**Work to complete**
In the following material, identify every line holding the string "binding" and return it.

**Material to process**
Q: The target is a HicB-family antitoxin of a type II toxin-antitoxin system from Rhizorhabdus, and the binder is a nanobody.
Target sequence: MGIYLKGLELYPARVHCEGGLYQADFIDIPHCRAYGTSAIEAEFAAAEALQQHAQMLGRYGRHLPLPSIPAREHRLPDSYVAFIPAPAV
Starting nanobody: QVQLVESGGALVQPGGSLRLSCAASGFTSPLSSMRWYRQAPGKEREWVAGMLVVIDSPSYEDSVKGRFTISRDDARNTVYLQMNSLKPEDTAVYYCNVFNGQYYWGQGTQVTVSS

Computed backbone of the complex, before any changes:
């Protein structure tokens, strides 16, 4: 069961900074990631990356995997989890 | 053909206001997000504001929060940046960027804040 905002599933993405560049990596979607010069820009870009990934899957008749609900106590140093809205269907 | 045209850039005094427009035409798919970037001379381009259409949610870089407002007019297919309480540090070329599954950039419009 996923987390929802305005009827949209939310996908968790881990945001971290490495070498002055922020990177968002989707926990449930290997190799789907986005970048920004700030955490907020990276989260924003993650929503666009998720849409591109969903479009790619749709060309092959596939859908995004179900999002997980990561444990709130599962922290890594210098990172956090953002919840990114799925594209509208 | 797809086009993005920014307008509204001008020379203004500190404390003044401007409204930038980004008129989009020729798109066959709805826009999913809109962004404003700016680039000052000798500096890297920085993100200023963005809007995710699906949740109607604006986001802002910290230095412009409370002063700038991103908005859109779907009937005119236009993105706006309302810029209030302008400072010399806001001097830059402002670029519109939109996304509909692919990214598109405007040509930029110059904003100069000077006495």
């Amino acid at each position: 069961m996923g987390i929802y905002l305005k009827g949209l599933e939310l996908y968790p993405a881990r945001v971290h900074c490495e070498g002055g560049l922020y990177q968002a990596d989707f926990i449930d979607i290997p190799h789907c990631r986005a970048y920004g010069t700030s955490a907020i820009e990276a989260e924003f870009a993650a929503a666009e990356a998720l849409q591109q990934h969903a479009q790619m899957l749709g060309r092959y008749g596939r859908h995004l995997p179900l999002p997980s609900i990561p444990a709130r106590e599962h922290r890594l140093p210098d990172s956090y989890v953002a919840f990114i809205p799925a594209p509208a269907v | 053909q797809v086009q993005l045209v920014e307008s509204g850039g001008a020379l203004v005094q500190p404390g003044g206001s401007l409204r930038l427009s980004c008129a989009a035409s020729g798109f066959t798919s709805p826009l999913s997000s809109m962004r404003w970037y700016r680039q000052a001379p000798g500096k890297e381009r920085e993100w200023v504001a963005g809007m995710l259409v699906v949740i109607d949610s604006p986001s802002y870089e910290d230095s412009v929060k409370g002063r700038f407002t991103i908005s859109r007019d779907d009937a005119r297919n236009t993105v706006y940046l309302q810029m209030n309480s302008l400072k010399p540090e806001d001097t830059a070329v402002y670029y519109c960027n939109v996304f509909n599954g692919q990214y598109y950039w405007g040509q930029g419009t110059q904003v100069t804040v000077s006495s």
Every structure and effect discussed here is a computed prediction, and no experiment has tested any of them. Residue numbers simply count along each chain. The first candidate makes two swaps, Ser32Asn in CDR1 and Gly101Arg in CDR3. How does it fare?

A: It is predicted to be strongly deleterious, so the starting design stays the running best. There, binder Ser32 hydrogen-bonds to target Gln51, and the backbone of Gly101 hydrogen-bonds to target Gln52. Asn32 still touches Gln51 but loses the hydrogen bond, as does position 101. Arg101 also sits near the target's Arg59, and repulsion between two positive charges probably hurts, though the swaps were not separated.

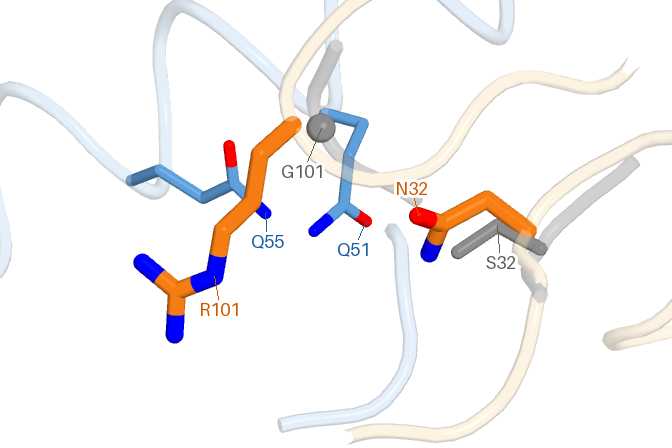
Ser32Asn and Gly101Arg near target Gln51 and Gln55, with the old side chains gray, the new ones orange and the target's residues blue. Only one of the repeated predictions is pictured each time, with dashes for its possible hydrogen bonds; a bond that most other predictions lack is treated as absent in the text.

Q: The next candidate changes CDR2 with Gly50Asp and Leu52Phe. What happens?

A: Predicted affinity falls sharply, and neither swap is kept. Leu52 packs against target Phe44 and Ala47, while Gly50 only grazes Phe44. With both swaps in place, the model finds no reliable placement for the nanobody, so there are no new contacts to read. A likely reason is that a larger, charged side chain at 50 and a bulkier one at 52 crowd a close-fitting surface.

--

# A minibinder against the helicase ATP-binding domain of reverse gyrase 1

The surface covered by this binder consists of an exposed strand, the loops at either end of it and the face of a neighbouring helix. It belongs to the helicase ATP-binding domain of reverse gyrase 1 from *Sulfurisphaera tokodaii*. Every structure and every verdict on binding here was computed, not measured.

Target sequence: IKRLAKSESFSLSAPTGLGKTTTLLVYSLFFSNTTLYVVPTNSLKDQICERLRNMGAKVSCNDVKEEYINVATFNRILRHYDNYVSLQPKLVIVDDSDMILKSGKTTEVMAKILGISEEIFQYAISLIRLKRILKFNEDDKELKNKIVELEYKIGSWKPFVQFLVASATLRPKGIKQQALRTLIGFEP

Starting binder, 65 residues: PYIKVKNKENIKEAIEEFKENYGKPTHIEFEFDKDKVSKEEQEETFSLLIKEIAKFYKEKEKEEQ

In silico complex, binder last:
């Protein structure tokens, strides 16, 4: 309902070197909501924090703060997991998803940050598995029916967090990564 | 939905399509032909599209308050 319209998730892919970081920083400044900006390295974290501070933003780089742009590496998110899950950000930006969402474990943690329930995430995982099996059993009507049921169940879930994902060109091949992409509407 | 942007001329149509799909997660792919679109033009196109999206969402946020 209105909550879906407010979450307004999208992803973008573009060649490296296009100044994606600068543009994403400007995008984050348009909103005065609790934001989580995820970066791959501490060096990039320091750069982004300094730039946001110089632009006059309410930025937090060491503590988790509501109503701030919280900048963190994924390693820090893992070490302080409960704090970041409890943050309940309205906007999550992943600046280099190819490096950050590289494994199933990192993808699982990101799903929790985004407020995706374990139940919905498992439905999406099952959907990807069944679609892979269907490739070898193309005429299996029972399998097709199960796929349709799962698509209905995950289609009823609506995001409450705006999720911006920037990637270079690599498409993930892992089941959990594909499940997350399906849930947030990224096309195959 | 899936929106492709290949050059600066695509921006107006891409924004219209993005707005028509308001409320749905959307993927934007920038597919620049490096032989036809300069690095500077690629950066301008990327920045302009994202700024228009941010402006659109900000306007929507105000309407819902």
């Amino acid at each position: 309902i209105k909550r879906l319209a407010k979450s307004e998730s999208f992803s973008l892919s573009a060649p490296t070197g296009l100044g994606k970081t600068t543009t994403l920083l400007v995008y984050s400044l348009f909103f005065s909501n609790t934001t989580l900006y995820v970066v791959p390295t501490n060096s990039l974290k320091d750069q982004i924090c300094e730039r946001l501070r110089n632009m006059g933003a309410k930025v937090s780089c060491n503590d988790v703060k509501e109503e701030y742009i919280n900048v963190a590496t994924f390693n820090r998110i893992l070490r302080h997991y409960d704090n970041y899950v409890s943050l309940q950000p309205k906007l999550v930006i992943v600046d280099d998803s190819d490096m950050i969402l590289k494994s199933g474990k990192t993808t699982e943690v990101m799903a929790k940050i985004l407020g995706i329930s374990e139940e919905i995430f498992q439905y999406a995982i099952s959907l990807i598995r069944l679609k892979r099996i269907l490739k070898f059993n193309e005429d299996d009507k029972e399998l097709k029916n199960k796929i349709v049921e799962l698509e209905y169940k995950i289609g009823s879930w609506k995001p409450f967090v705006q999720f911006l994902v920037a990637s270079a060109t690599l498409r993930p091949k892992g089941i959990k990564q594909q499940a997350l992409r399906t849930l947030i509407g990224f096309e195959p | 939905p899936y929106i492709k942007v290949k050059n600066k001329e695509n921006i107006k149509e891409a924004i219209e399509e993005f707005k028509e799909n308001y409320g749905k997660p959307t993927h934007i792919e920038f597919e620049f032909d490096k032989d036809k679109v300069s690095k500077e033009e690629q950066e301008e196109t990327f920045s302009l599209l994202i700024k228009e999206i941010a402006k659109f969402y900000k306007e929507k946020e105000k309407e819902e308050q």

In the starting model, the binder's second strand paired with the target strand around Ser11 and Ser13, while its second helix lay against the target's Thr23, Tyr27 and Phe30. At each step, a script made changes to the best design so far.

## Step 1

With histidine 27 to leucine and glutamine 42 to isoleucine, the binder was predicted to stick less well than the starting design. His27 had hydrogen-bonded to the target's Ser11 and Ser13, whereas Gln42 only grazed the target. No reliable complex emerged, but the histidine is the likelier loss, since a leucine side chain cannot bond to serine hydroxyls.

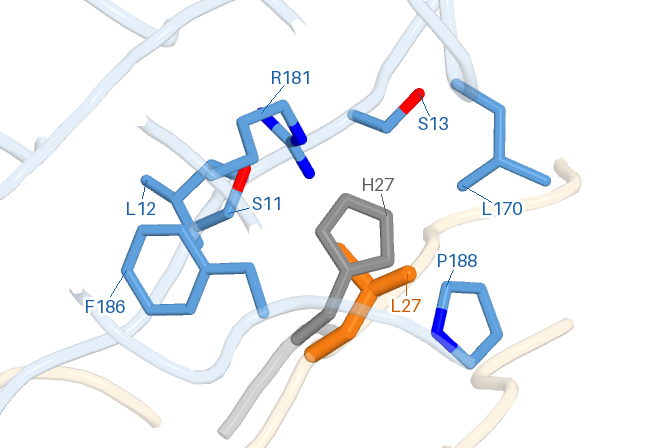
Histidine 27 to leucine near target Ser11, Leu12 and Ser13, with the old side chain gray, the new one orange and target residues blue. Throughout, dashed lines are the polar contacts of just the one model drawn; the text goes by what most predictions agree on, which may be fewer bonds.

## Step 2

**Exercise result**
# A minibinder against the helicase ATP-binding domain of reverse gyrase 1
The surface covered by this binder consists of an exposed strand, the loops at either end of it and the face of a neighbouring helix. It belongs to the helicase ATP-binding domain of reverse gyrase 1 from *Sulfurisphaera tokodaii*. Every structure and every verdict on binding here was computed, not measured.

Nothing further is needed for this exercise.